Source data

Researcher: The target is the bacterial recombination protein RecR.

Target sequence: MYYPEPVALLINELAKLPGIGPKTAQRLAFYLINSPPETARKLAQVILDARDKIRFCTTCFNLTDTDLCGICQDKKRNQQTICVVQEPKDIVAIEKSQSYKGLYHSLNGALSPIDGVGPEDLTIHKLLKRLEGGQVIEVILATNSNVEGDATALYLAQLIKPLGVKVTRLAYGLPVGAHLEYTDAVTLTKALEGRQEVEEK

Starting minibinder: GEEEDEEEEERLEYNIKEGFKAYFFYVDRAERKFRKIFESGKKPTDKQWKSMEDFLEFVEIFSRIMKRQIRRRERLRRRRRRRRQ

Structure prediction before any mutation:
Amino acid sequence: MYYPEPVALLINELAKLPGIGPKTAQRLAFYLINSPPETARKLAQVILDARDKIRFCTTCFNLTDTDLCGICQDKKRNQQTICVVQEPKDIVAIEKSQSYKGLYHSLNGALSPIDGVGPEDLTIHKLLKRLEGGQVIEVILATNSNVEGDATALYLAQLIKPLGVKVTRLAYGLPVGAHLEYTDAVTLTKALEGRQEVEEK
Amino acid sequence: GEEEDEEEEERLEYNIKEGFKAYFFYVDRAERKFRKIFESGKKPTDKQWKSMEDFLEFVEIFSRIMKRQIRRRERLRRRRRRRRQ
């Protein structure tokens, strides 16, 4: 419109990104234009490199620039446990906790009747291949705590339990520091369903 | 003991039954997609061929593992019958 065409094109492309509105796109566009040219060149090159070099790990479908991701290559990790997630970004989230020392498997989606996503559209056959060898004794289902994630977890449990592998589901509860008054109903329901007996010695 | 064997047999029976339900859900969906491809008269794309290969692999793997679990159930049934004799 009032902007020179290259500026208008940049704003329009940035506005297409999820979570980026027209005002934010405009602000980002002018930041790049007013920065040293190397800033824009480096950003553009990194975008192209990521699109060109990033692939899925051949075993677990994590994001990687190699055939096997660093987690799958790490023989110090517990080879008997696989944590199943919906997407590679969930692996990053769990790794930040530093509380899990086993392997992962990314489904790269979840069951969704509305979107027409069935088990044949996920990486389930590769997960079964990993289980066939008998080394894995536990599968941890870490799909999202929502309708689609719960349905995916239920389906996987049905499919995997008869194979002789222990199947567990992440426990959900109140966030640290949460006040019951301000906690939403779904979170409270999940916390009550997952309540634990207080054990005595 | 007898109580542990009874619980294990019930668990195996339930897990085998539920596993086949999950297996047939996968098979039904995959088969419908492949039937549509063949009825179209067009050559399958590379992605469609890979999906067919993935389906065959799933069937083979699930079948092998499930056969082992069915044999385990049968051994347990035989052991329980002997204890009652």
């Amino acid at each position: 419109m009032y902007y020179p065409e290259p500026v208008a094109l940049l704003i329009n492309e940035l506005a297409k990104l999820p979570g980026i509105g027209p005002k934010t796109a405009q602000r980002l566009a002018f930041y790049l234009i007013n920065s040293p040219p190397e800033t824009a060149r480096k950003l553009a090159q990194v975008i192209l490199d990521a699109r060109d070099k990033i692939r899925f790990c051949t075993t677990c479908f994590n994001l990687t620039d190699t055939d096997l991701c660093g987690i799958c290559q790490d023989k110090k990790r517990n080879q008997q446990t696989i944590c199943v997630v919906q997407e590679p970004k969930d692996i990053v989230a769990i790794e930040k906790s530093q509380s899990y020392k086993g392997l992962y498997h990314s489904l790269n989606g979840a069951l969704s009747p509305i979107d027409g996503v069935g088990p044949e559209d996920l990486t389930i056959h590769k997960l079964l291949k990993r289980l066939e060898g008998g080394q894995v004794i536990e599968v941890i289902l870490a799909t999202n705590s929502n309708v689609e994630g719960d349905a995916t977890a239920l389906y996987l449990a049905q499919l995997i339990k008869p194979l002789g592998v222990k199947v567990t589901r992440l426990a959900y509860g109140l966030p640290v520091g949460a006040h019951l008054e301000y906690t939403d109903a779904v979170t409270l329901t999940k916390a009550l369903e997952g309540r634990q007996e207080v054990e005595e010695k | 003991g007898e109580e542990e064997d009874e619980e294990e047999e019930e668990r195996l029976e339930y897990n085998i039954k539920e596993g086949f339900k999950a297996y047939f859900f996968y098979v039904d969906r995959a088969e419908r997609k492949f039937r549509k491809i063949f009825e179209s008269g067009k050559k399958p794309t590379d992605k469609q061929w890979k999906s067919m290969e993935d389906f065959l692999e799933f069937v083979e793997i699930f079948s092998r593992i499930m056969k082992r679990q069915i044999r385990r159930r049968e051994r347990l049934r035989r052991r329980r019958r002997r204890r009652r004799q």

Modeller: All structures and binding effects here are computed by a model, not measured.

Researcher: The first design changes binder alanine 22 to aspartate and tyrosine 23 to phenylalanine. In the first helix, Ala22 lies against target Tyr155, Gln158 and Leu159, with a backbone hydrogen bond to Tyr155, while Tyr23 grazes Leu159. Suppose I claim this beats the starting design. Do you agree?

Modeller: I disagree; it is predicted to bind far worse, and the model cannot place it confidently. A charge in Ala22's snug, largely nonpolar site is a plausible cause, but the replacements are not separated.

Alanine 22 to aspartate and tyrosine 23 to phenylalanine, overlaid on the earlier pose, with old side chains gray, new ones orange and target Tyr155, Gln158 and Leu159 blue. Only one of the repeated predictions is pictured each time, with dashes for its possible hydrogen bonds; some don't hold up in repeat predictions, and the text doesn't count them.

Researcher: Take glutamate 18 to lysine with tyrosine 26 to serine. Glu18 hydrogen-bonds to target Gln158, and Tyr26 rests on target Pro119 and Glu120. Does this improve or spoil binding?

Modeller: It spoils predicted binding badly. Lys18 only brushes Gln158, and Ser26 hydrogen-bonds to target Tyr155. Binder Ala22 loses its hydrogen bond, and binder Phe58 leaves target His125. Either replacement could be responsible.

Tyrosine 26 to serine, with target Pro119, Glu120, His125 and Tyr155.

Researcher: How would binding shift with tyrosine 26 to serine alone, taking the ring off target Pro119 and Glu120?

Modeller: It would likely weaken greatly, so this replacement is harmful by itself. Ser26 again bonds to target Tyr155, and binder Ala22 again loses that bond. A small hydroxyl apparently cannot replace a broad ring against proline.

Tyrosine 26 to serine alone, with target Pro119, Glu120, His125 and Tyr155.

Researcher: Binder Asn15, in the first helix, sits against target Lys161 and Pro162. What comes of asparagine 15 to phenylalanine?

### Instructions to follow:
Across the data, pull every line containing the string "predicted".

### Your response:
Modeller: I disagree; it is predicted to bind far worse, and the model cannot place it confidently. A charge in Ala22's snug, largely nonpolar site is a plausible cause, but the replacements are not separated.
Modeller: It spoils predicted binding badly. Lys18 only brushes Gln158, and Ser26 hydrogen-bonds to target Tyr155. Binder Ala22 loses its hydrogen bond, and binder Phe58 leaves target His125. Either replacement could be responsible.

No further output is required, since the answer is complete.